I guess the point I’m making is that it would probably be impossible to read any of my diaries or watch Mr Garland’s film without being slightly offended by something or other if you feel really strongly about that particular cause or standpoint. Seeing other people laughing at something personal and serious to oneself is difficult, like when people repeatedly mocked my late development and its nasty repercussions. My limited experience of life is that many people say offensive things, like Rambo, who deliberately tries to antagonise people with his verbal abuse and ultra cool demeanour. You mentioned the word “faggotism”. I guarantee that you won’t find that word in any dictionary because Rambo made it up to look cool and have power over us because the word was his. I don’t like the word either and would never have thought to use it myself, but I still wrote it down because he said it and I was there and the moment happened before my very eyes.
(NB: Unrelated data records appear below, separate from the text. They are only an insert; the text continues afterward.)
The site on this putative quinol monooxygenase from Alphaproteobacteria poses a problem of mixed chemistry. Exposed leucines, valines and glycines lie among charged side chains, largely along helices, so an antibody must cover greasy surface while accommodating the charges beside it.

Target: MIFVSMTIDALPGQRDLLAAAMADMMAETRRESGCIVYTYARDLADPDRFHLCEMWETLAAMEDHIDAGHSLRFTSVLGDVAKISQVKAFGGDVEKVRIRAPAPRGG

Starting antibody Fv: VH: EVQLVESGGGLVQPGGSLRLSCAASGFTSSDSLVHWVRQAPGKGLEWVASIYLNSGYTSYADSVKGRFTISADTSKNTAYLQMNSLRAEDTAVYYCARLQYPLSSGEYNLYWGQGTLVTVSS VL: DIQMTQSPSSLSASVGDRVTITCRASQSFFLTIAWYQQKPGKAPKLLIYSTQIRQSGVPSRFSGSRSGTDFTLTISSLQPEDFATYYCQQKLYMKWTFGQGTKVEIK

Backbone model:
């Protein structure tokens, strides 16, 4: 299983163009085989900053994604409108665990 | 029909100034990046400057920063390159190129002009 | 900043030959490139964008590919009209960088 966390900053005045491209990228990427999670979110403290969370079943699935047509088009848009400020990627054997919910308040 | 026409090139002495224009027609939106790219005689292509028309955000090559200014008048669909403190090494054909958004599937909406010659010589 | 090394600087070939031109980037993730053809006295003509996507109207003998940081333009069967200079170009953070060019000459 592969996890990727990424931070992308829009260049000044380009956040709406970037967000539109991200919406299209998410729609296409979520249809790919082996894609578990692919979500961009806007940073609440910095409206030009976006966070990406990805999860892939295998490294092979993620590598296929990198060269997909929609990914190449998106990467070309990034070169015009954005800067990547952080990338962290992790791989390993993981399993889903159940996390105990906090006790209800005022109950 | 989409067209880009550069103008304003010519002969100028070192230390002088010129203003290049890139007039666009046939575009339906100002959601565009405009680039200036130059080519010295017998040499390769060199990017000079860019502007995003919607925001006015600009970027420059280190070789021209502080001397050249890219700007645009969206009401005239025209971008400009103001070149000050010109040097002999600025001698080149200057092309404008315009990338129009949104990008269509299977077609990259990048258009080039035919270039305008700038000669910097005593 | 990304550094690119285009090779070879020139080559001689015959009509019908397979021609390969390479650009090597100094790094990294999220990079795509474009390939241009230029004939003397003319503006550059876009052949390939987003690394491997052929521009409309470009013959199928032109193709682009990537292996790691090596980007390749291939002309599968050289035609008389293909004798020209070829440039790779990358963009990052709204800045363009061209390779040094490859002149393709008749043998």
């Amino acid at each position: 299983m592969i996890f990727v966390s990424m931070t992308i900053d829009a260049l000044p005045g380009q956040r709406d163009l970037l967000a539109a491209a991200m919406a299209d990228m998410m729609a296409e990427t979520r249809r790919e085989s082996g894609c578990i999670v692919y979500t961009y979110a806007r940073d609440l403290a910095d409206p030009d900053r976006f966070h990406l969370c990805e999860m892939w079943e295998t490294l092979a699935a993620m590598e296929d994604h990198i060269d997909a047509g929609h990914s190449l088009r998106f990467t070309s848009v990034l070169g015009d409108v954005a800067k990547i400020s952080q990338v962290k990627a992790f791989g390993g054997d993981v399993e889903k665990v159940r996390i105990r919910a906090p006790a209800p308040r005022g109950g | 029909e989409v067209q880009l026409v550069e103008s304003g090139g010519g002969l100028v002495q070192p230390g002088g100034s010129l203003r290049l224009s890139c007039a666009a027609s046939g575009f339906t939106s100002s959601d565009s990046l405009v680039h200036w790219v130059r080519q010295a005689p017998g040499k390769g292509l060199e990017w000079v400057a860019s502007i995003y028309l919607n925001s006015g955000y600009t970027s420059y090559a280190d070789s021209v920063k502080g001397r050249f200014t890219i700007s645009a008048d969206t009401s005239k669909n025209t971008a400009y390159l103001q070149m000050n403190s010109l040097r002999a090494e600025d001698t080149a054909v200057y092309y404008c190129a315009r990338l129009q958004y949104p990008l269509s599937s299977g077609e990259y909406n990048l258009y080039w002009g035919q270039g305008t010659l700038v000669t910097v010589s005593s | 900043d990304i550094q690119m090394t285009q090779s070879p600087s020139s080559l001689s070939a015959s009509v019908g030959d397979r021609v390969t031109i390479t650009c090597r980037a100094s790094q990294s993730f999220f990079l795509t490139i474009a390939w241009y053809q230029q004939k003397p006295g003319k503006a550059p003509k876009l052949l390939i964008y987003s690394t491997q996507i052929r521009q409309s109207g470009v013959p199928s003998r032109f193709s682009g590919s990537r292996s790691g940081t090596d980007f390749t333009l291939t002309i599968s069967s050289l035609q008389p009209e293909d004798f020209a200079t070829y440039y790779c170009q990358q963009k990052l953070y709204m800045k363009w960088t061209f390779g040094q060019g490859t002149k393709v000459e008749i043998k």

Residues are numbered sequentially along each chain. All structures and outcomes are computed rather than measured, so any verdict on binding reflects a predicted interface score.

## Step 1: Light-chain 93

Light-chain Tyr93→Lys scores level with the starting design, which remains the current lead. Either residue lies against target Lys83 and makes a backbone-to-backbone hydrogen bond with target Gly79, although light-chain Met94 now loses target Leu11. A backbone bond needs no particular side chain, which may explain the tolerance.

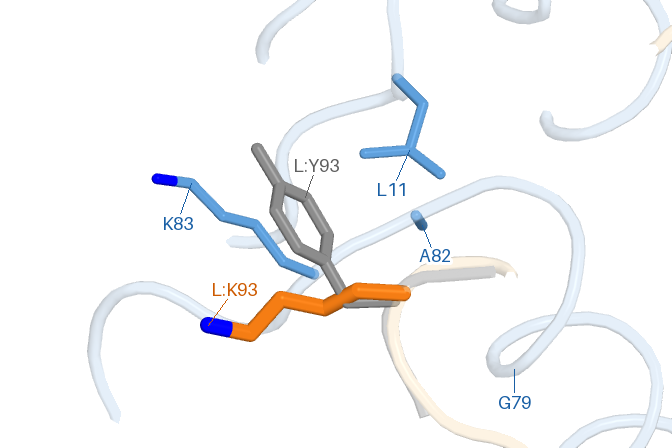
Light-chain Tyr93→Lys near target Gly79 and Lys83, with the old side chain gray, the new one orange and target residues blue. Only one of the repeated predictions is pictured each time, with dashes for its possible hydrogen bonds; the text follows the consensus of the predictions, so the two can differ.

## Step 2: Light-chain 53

I don’t think Rambo accused Vern of “fagottism” by lazy accident. He said that word specifically to demean and humiliate Vern for stealing everybody’s underpants. For that in my experience is the way that boys humiliate each other.


I do apologise if this letter seems in any way immature or insincere or if it offends or irritates you further. That is not my intention. I also apologise for the offence that my words caused and I don’t argue that you have the right to voice your offence about the Spud movie. I once read that honesty trumps guile every time, and if I’m being honest, then I’m really sorry that you didn’t invite Mr Garland, whom you know to be an intelligent, generous and talented man, around for a fragrant coffee and discuss this issue with him face to face. If that bastard Sparerib hadn’t caught me running to dinner yesterday and given me a month’s detention, I would have loved to have been there, too, for what I would imagine could have been an excellent discussion.

Thank you again for your time and I hope to meet you someday – just not in
court.
Best regards
Spud Milton
Senior Dorm

 
Source:www.timeslive.co.za

Reading opens our minds to new ideas and creates a new understanding of our surroundings. I hope each one of you get to read the book but if not I do hope you are able to see the movie so you too can comment on issues of relevance.